::: Task inputs
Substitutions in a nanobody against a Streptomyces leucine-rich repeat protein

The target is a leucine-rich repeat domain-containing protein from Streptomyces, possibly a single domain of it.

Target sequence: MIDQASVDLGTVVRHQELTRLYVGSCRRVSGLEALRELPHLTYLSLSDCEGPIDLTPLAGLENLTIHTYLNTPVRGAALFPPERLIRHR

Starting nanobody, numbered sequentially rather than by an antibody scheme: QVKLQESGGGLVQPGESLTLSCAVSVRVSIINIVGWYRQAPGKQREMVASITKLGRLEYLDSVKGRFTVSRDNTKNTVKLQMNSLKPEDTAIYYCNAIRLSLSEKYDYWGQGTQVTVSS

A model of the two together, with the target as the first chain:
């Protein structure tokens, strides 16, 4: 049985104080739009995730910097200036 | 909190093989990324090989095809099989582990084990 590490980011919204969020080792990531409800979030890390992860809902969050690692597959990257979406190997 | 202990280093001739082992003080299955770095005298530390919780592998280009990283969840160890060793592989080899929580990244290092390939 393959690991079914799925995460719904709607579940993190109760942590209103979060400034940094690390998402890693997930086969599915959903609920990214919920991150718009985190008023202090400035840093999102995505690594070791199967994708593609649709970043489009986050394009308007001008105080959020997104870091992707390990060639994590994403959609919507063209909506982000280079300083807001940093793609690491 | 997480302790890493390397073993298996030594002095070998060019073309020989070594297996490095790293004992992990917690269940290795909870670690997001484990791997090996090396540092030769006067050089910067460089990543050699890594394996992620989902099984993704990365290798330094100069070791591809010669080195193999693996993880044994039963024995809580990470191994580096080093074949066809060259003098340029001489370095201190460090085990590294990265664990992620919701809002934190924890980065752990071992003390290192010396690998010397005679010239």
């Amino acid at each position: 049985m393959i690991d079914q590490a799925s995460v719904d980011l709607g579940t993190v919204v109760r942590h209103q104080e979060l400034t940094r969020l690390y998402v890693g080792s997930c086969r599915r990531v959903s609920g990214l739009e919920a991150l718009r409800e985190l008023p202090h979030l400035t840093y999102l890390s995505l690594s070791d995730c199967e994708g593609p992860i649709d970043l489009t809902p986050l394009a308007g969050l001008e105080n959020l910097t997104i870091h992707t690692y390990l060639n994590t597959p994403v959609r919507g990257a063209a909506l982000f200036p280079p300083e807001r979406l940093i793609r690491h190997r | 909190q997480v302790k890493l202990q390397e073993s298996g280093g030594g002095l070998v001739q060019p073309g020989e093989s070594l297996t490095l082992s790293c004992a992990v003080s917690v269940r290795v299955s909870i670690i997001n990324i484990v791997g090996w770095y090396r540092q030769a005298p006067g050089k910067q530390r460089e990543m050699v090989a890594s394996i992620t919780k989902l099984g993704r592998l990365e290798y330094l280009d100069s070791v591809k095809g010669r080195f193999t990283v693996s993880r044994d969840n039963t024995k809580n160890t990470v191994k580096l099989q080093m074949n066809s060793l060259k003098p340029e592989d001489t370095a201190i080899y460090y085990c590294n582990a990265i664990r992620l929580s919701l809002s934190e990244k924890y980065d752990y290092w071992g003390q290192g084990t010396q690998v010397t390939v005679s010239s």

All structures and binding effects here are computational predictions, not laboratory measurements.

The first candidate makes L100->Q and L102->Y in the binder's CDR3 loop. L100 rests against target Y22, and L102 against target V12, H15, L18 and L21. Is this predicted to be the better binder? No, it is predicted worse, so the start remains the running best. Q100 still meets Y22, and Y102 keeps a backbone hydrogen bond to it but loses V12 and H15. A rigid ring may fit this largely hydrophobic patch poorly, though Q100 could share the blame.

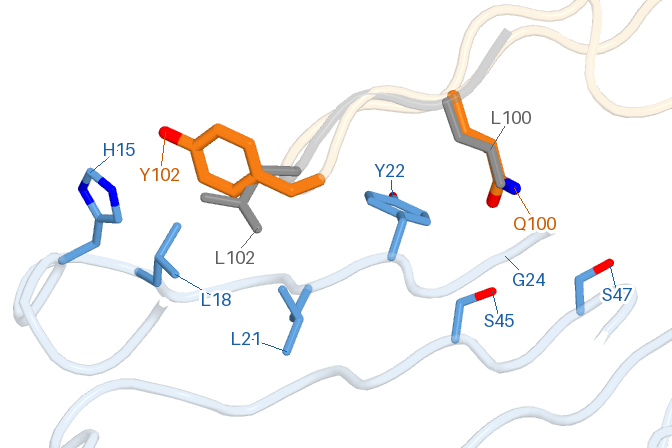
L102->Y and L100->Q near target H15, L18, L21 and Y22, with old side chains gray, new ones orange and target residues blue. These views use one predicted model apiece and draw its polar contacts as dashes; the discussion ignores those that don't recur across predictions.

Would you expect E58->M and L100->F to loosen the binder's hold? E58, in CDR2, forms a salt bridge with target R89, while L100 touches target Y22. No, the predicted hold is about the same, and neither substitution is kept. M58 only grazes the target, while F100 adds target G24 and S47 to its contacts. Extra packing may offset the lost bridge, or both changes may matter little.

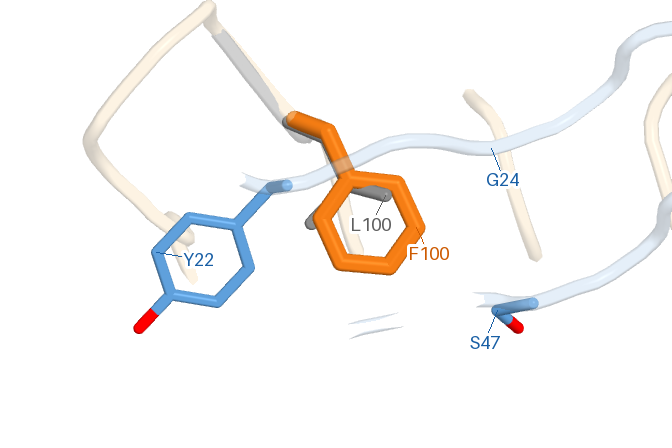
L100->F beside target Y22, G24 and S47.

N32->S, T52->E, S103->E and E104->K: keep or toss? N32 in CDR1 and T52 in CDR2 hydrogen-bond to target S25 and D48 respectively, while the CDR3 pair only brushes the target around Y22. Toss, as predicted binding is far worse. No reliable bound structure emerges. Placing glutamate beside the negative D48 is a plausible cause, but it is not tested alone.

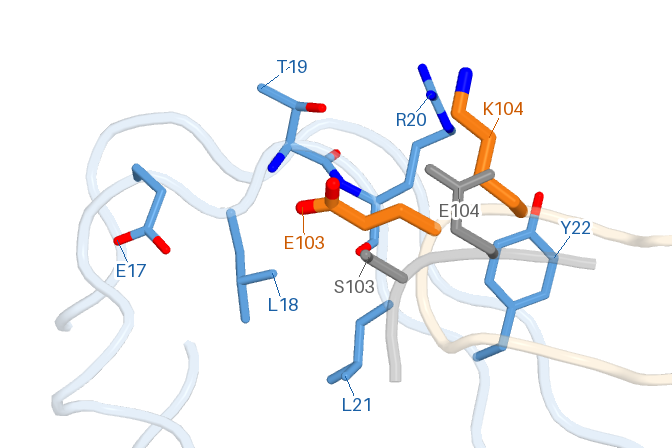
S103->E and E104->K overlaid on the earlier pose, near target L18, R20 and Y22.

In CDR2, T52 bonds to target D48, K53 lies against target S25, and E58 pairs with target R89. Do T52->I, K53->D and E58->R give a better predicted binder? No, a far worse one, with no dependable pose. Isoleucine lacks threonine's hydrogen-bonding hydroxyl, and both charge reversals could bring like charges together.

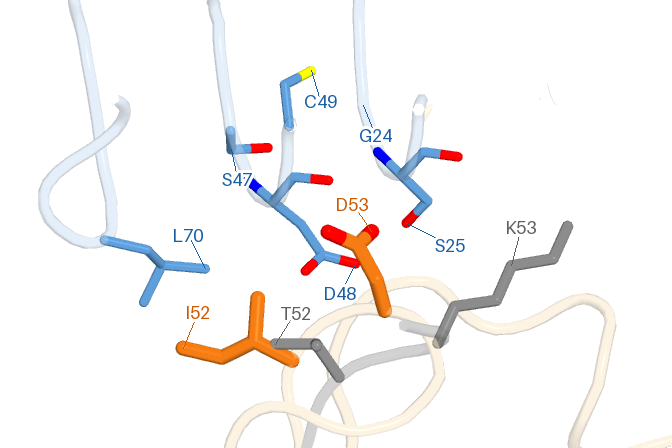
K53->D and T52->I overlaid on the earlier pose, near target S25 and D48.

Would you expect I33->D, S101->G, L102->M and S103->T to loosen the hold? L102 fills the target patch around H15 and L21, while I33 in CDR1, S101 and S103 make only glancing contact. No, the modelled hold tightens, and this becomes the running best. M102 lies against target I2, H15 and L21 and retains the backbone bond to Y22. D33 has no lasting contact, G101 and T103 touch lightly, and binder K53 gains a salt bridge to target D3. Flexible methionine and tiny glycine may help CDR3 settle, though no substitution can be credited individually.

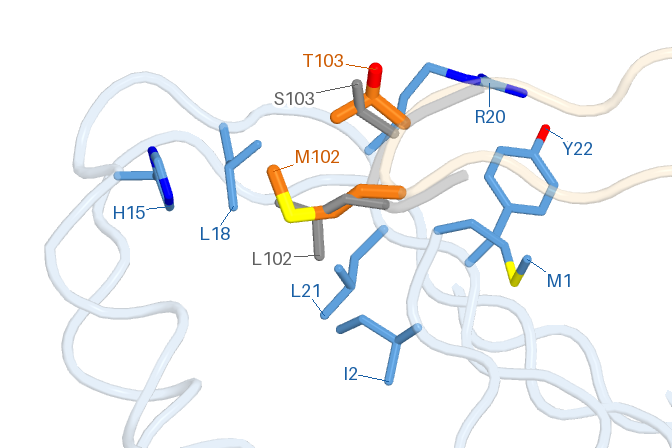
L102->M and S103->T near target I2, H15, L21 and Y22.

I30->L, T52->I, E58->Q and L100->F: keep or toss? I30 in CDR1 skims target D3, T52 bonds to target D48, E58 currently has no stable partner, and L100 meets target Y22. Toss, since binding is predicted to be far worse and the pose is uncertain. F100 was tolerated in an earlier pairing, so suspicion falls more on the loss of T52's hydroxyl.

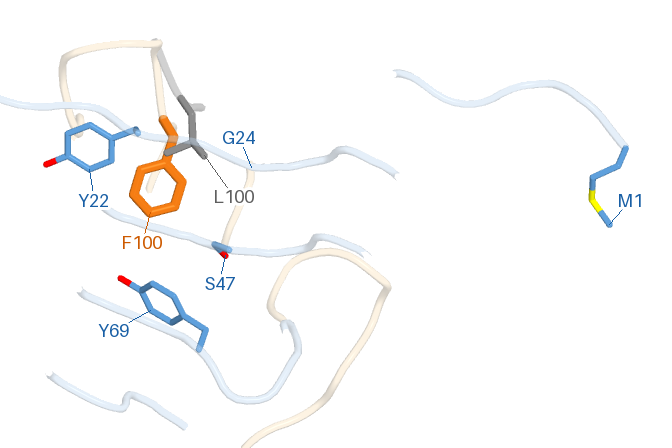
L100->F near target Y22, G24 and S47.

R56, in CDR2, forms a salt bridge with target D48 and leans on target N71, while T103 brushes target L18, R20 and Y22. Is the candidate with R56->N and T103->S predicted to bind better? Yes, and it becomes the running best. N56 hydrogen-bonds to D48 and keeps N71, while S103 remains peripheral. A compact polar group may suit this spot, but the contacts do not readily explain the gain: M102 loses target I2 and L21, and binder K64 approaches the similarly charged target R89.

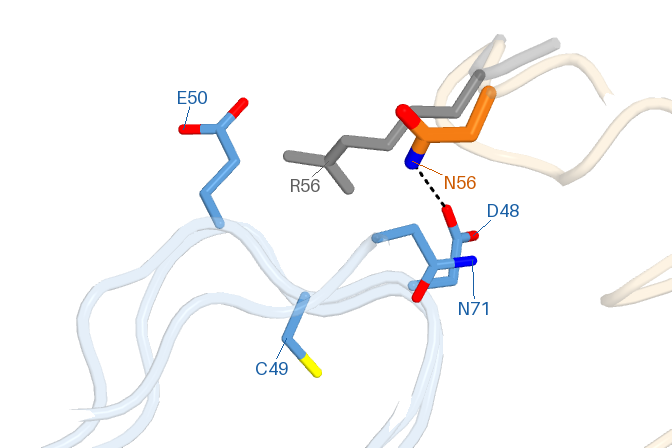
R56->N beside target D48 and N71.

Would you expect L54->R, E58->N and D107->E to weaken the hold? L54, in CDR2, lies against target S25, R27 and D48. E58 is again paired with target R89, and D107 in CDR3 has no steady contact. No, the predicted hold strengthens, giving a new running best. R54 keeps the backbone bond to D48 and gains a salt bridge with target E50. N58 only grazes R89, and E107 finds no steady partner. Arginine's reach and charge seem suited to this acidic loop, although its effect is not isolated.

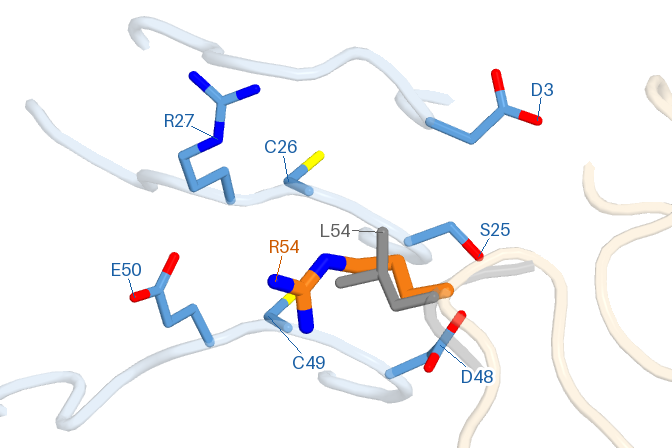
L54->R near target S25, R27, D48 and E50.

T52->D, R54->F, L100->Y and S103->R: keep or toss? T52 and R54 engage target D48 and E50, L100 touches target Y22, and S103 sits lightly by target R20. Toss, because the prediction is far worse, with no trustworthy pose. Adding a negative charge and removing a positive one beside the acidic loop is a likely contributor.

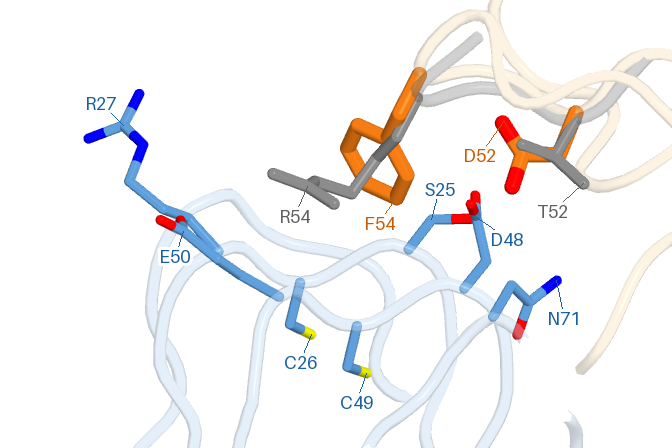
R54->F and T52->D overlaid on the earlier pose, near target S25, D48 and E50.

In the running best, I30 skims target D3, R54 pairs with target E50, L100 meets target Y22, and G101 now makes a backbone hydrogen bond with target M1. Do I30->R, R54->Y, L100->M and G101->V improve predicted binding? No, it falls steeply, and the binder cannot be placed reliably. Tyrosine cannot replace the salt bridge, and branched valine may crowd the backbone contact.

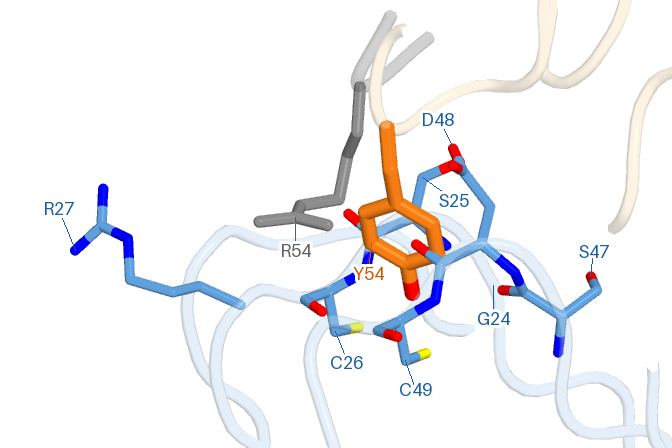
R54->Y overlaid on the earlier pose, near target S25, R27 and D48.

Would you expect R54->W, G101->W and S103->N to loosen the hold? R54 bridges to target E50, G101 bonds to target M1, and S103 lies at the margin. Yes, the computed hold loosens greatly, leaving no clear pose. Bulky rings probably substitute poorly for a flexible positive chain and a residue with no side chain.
::::::
Would you copy out, exactly and with no pictures, only the lines above from the one that contains "K53->D and T52->I" through the one that contains "L100->F near target Y22, G24 and S47."?

K53->D and T52->I overlaid on the earlier pose, near target S25 and D48.

Would you expect I33->D, S101->G, L102->M and S103->T to loosen the hold? L102 fills the target patch around H15 and L21, while I33 in CDR1, S101 and S103 make only glancing contact. No, the modelled hold tightens, and this becomes the running best. M102 lies against target I2, H15 and L21 and retains the backbone bond to Y22. D33 has no lasting contact, G101 and T103 touch lightly, and binder K53 gains a salt bridge to target D3. Flexible methionine and tiny glycine may help CDR3 settle, though no substitution can be credited individually.

L102->M and S103->T near target I2, H15, L21 and Y22.

I30->L, T52->I, E58->Q and L100->F: keep or toss? I30 in CDR1 skims target D3, T52 bonds to target D48, E58 currently has no stable partner, and L100 meets target Y22. Toss, since binding is predicted to be far worse and the pose is uncertain. F100 was tolerated in an earlier pairing, so suspicion falls more on the loss of T52's hydroxyl.

L100->F near target Y22, G24 and S47.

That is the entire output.